■ **DATA PROVIDED**
*-*-*

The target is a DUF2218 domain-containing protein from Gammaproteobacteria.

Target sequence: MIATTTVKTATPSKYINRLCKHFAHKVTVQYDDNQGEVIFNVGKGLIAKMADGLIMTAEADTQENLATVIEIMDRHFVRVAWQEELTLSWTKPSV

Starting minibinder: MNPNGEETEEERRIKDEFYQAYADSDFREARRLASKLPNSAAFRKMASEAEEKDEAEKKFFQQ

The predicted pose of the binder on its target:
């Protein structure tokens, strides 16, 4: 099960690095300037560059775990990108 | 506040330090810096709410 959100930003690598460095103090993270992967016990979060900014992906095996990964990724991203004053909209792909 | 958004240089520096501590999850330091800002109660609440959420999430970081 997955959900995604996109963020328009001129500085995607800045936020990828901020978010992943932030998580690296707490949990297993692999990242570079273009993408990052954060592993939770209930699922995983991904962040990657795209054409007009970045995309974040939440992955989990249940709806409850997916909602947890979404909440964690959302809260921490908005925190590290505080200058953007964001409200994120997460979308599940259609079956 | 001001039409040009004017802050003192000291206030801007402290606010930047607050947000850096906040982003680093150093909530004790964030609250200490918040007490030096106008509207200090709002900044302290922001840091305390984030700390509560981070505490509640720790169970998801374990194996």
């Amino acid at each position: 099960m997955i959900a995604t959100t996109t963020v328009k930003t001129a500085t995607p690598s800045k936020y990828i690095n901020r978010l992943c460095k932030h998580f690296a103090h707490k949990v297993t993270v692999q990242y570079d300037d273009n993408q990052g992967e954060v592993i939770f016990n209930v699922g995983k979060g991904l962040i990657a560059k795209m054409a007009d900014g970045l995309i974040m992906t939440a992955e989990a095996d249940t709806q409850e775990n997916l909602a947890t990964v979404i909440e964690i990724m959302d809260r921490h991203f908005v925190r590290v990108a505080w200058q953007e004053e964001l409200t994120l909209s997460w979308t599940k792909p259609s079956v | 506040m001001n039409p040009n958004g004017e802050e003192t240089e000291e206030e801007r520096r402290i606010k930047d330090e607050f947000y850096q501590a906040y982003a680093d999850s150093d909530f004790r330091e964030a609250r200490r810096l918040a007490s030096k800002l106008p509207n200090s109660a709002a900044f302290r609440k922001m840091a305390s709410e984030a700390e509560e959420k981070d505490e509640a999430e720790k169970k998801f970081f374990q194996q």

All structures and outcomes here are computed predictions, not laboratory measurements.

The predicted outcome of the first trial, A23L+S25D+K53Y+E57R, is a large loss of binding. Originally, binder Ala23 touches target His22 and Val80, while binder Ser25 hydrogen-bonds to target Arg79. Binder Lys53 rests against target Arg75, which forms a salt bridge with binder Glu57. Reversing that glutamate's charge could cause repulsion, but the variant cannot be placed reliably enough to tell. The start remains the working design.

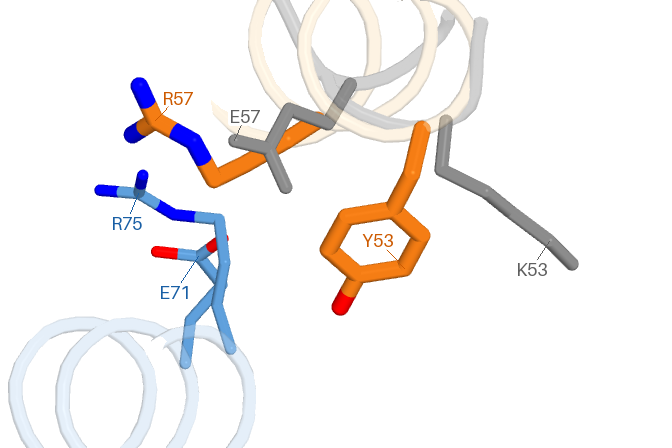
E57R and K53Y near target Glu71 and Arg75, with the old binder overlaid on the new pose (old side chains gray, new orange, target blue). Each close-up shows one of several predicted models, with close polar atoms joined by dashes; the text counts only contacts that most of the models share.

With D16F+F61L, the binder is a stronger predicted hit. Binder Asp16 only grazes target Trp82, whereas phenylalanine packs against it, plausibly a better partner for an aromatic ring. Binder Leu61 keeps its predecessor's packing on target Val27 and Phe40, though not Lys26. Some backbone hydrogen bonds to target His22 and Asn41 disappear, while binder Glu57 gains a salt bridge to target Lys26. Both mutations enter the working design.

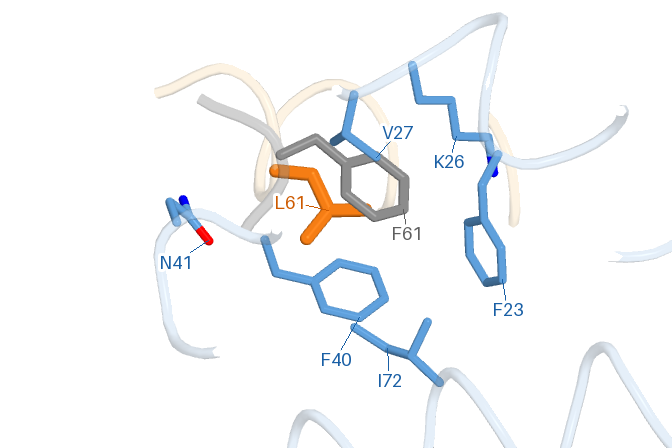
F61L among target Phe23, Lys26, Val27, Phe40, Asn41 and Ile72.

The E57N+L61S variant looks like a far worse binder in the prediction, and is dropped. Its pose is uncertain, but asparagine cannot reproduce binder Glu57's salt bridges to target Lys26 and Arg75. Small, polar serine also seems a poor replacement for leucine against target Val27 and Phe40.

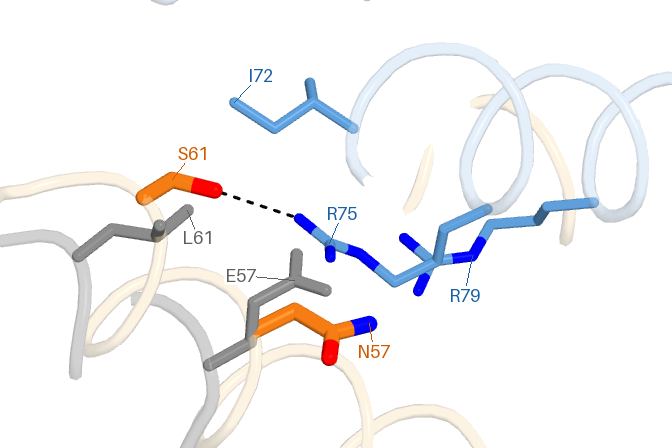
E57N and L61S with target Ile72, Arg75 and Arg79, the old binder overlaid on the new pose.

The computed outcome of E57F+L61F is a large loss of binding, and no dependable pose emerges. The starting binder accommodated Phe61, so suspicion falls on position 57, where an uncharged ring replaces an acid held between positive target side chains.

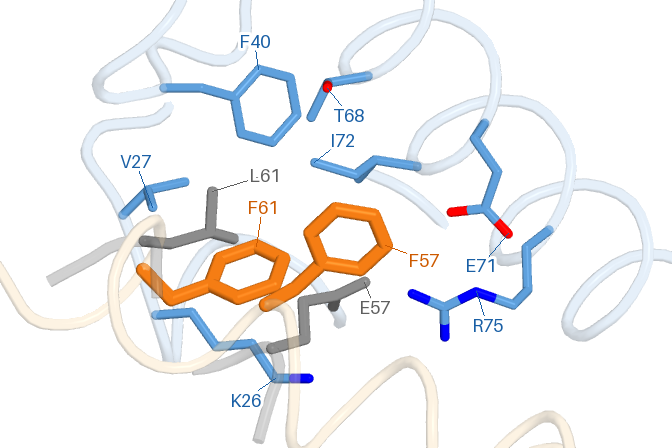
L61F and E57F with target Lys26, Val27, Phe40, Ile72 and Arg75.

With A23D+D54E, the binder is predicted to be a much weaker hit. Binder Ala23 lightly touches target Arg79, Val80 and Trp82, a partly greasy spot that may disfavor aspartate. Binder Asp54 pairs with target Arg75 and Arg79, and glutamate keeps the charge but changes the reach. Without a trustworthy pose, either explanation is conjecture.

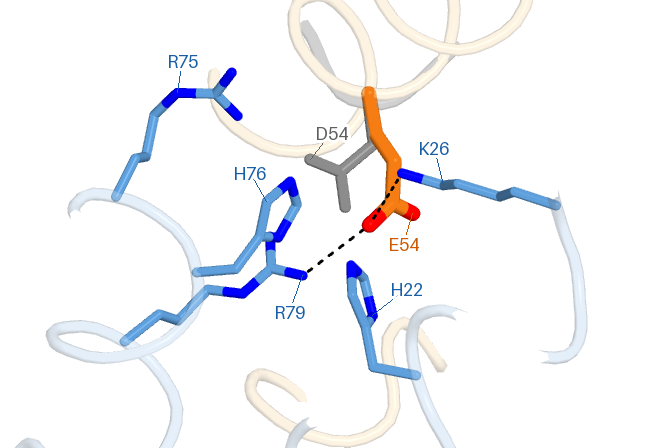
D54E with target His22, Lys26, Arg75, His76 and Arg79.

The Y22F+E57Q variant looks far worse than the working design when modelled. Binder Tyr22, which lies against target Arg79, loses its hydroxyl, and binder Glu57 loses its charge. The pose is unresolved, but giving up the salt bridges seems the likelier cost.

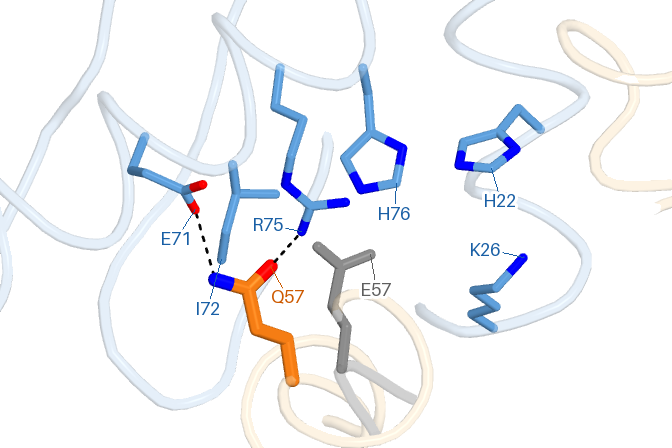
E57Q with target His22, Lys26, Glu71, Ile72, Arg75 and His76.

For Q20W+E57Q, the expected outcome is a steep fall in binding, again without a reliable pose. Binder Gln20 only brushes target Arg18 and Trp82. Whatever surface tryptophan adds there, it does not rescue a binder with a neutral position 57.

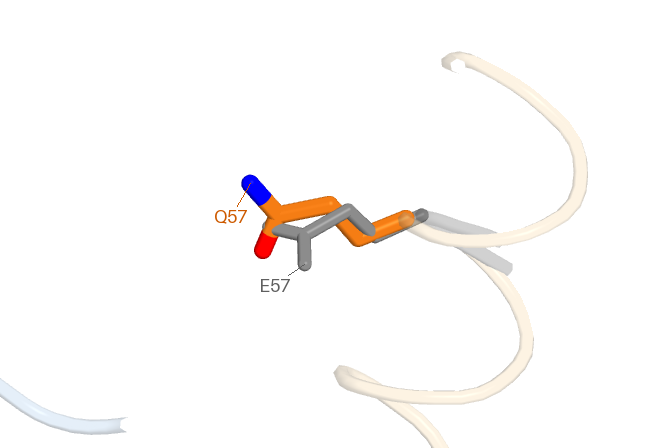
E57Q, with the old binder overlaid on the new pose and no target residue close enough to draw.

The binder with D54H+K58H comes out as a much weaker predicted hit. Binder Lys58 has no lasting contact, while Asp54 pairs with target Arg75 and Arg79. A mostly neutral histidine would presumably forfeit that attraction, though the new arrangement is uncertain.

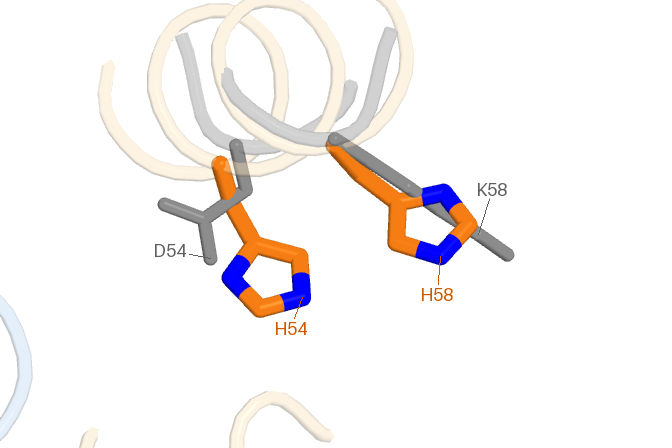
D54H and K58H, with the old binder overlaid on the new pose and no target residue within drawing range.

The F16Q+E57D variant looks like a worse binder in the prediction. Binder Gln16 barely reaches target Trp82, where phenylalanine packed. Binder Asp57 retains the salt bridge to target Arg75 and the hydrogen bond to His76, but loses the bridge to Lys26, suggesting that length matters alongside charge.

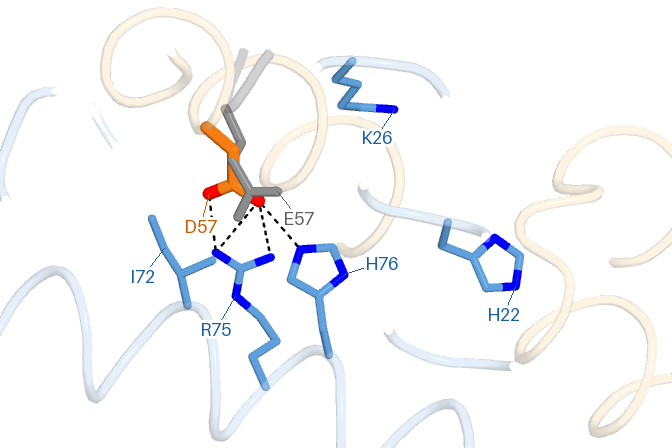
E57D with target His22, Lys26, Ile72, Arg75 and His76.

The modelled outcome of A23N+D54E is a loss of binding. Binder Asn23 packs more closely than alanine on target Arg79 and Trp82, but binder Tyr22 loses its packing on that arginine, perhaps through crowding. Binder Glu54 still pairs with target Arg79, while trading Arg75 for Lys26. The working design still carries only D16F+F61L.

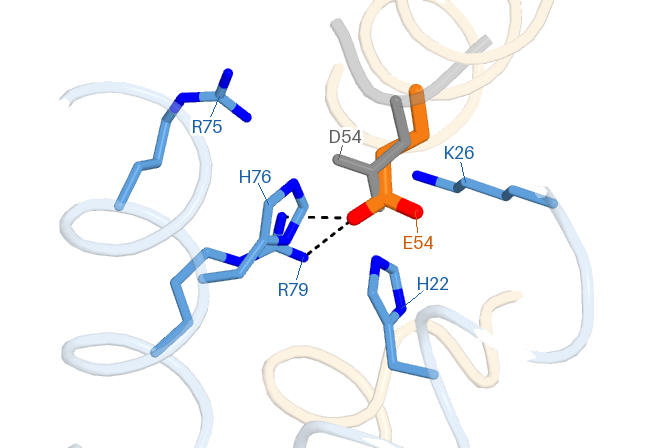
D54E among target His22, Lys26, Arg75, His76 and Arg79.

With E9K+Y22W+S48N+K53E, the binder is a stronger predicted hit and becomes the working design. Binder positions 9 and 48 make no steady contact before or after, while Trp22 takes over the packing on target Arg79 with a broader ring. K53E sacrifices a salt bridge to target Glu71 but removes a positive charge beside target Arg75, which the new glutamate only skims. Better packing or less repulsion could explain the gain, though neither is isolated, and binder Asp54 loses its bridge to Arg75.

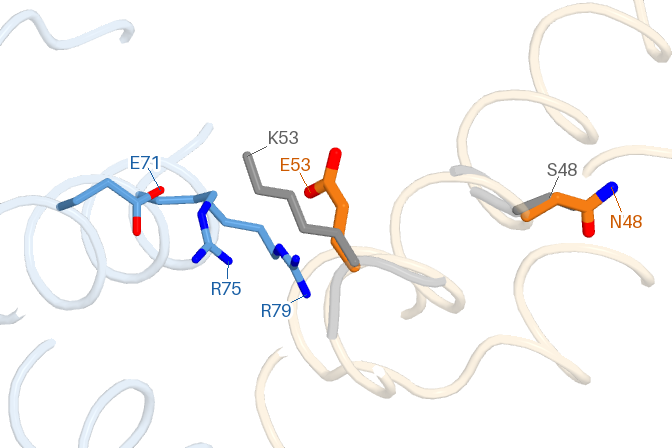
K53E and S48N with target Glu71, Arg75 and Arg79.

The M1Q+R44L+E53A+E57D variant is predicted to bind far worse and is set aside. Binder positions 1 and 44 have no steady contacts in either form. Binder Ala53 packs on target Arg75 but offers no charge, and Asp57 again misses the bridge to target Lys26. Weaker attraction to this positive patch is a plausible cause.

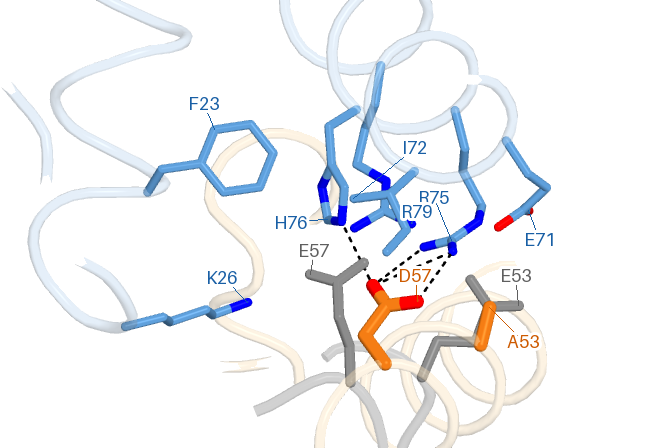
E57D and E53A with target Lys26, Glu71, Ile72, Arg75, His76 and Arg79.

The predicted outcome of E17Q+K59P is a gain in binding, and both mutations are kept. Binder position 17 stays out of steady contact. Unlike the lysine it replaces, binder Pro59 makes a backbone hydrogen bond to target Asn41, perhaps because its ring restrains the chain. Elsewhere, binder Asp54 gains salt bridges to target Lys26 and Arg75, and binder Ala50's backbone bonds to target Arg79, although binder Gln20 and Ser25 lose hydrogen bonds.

*-*-*

■ **ABOUT THIS TASK**
Repeat only the stretch of data above that runs from the line with "D54E among target" to the line with "K53E and S48N". Keep both end lines; exclude pictures.

■ **OUTPUT BELOW**
D54E among target His22, Lys26, Arg75, His76 and Arg79.

With E9K+Y22W+S48N+K53E, the binder is a stronger predicted hit and becomes the working design. Binder positions 9 and 48 make no steady contact before or after, while Trp22 takes over the packing on target Arg79 with a broader ring. K53E sacrifices a salt bridge to target Glu71 but removes a positive charge beside target Arg75, which the new glutamate only skims. Better packing or less repulsion could explain the gain, though neither is isolated, and binder Asp54 loses its bridge to Arg75.

K53E and S48N with target Glu71, Arg75 and Arg79.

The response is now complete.